The one time I dared insert myself inside someone - Priscilla, the eldest daughter of a local prosecutor - she silently entombed herself in the folds of the cushions, shoulders just vibrating along, her breathing conservative during my thirty seconds of utter ecstasy. My greedy, inexperienced hands ran from her firm breasts to her supple thigh, trying to massage out some reaction where my endowment could not reach. I hadn't penetrated her, I could tell, and I was ashamed. My palm wandered in circles around the sweet space between her crotch and stomach. My member was imperceptible from the outside, and she seemed dry and unfragrant. Wanting, unsatisfied. I let that arrangement wither on the vine, but in truth Priscilla was a more than willing partner in its demise.

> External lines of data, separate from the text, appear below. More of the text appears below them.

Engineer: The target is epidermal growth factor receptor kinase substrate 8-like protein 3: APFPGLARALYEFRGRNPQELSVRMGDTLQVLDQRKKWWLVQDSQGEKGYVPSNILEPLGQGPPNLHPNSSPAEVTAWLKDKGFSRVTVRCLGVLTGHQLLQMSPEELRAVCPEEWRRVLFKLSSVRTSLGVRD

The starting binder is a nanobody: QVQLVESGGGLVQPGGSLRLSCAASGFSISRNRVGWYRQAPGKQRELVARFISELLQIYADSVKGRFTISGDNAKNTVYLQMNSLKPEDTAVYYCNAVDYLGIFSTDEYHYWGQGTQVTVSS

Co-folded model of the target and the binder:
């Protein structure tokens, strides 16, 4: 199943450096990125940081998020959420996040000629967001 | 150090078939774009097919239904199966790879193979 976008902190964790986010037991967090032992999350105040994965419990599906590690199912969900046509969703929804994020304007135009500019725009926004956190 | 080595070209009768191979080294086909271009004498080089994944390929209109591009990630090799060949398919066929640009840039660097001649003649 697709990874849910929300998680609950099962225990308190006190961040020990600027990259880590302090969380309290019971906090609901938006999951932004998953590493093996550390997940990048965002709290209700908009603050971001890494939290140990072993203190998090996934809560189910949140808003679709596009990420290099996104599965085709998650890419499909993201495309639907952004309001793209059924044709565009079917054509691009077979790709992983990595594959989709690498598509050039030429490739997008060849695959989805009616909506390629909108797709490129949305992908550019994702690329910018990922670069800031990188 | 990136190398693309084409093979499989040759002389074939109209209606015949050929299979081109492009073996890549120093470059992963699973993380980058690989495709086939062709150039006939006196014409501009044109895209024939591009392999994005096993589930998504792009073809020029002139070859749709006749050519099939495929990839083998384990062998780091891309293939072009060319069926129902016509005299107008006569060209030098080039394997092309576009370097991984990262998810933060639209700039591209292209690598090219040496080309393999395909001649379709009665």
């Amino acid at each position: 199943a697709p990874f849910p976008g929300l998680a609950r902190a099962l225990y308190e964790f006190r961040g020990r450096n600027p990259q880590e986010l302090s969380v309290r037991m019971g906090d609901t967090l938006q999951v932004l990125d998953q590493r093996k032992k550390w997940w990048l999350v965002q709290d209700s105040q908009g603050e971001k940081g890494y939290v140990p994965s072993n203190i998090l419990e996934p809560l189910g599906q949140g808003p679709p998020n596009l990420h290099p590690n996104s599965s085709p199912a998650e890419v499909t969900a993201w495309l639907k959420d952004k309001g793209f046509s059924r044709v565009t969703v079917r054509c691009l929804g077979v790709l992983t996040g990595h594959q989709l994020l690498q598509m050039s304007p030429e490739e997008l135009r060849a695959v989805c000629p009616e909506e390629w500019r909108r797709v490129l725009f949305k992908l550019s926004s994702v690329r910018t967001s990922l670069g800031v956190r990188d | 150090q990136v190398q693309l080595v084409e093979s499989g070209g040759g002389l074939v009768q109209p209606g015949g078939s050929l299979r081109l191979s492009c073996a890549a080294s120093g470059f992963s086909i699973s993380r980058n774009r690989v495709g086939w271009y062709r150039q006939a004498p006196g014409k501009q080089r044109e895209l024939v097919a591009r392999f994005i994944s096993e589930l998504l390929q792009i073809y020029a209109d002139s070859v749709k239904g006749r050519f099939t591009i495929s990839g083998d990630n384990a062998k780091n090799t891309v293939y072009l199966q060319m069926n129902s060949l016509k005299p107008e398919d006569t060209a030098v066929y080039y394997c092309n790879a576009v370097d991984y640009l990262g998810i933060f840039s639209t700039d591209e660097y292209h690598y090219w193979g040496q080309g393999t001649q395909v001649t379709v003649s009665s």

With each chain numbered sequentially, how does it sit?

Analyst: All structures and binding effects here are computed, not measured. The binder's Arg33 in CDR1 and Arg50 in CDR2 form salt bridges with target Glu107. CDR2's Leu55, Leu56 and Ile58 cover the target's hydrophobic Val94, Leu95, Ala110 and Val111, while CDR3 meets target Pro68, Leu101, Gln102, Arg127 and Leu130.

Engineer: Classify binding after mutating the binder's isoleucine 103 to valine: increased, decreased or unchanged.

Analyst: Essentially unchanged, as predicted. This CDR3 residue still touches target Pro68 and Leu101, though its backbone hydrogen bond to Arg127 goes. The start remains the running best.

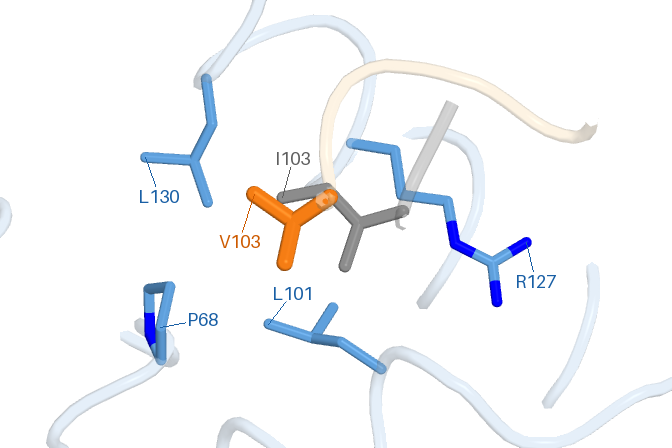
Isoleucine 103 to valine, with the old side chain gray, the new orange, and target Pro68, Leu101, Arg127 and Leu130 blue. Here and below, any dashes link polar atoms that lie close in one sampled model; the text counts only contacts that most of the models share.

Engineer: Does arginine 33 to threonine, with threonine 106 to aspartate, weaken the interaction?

I had a hard time living up to the mold set by my father, now a retired Roman senator who had been the municipal consul at Pompeii for multiple terms, and guzzled spiced wine with the likes of Tiberius and Claudius. I'm naturally shy; my voice is high-pitched and accordingly unpredictable in its emphasis and discretion. My writing drive and singular work ethic have compensated for this, and decent marks along with my father's money have made me a municipal aedile. A job cushily poised on the upward trajectory of offices, but rife with controversy. I distribute water and grain. I maintain public buildings. Allocating sustenance and money makes for a lot of enemies.